**ASSIGNED TASK**
Identify the line with "Client: What about"; copy word for word that line and every one after it, to the end of the listing. Exclude pictures.

* * * * * * * * *

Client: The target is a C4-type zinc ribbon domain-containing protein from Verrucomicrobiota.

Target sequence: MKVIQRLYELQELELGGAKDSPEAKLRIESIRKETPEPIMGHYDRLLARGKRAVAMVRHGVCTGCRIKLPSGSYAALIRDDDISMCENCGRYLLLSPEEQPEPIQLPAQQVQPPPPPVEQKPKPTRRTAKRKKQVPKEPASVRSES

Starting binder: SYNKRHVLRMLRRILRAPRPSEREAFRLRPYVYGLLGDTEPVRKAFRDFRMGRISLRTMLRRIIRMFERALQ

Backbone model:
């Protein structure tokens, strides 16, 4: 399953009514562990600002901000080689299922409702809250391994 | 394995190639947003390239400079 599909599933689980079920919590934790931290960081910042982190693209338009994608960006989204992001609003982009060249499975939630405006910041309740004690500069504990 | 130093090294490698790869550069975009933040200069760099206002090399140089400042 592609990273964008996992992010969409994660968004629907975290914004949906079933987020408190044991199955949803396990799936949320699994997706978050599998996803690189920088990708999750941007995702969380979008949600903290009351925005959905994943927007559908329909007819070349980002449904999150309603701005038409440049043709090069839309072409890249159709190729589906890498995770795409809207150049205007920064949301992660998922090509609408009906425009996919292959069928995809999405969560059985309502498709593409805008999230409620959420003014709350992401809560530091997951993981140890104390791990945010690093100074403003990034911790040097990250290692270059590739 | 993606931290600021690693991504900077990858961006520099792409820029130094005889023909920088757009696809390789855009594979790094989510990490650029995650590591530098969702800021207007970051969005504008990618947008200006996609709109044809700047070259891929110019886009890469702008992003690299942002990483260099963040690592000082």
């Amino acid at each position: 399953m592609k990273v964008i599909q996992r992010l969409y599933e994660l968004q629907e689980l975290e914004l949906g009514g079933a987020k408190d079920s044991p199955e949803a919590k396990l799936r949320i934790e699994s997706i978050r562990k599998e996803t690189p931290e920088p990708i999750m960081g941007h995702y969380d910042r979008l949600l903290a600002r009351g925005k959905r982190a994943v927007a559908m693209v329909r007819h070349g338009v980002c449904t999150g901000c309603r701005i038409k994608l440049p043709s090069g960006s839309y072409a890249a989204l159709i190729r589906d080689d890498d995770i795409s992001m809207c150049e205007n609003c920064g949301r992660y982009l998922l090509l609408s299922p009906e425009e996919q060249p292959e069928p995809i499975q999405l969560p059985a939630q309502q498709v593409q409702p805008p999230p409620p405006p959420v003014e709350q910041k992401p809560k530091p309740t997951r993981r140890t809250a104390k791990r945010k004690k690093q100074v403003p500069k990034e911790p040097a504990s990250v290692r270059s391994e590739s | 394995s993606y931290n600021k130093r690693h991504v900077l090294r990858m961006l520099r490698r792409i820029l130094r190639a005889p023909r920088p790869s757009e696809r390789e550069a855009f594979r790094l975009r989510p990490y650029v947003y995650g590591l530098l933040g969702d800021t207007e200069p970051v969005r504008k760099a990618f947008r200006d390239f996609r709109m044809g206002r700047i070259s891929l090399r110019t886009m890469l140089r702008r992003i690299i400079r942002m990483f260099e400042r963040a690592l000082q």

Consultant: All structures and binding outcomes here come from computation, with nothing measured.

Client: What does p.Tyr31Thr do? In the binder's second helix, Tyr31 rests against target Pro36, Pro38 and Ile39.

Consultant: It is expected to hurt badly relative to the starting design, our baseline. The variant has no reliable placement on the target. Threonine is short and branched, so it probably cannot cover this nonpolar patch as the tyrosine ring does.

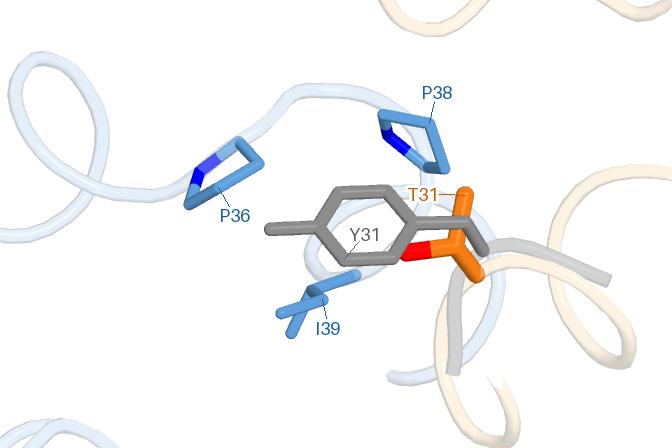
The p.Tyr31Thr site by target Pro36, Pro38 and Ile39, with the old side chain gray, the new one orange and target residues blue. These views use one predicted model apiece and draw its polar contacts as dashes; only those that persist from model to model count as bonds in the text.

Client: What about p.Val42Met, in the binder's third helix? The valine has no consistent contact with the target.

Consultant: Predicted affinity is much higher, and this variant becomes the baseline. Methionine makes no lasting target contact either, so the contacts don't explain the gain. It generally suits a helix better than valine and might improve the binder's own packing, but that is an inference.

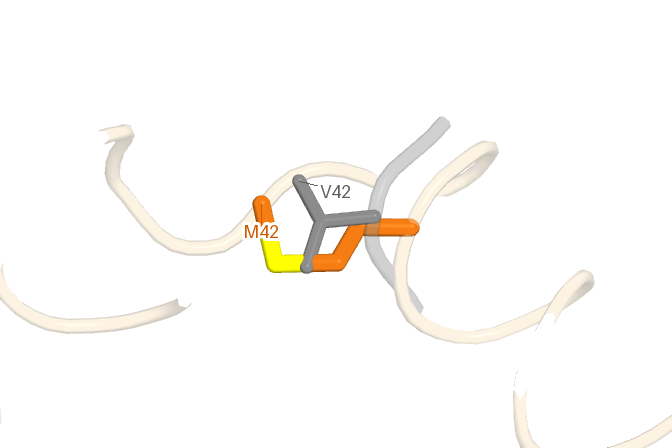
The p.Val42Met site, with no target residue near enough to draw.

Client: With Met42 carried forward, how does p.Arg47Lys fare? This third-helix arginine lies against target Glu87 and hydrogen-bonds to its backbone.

* * * * * * * * *

**TASK SOLUTION**
Client: What about p.Val42Met, in the binder's third helix? The valine has no consistent contact with the target.

Consultant: Predicted affinity is much higher, and this variant becomes the baseline. Methionine makes no lasting target contact either, so the contacts don't explain the gain. It generally suits a helix better than valine and might improve the binder's own packing, but that is an inference.

The p.Val42Met site, with no target residue near enough to draw.

Client: With Met42 carried forward, how does p.Arg47Lys fare? This third-helix arginine lies against target Glu87 and hydrogen-bonds to its backbone.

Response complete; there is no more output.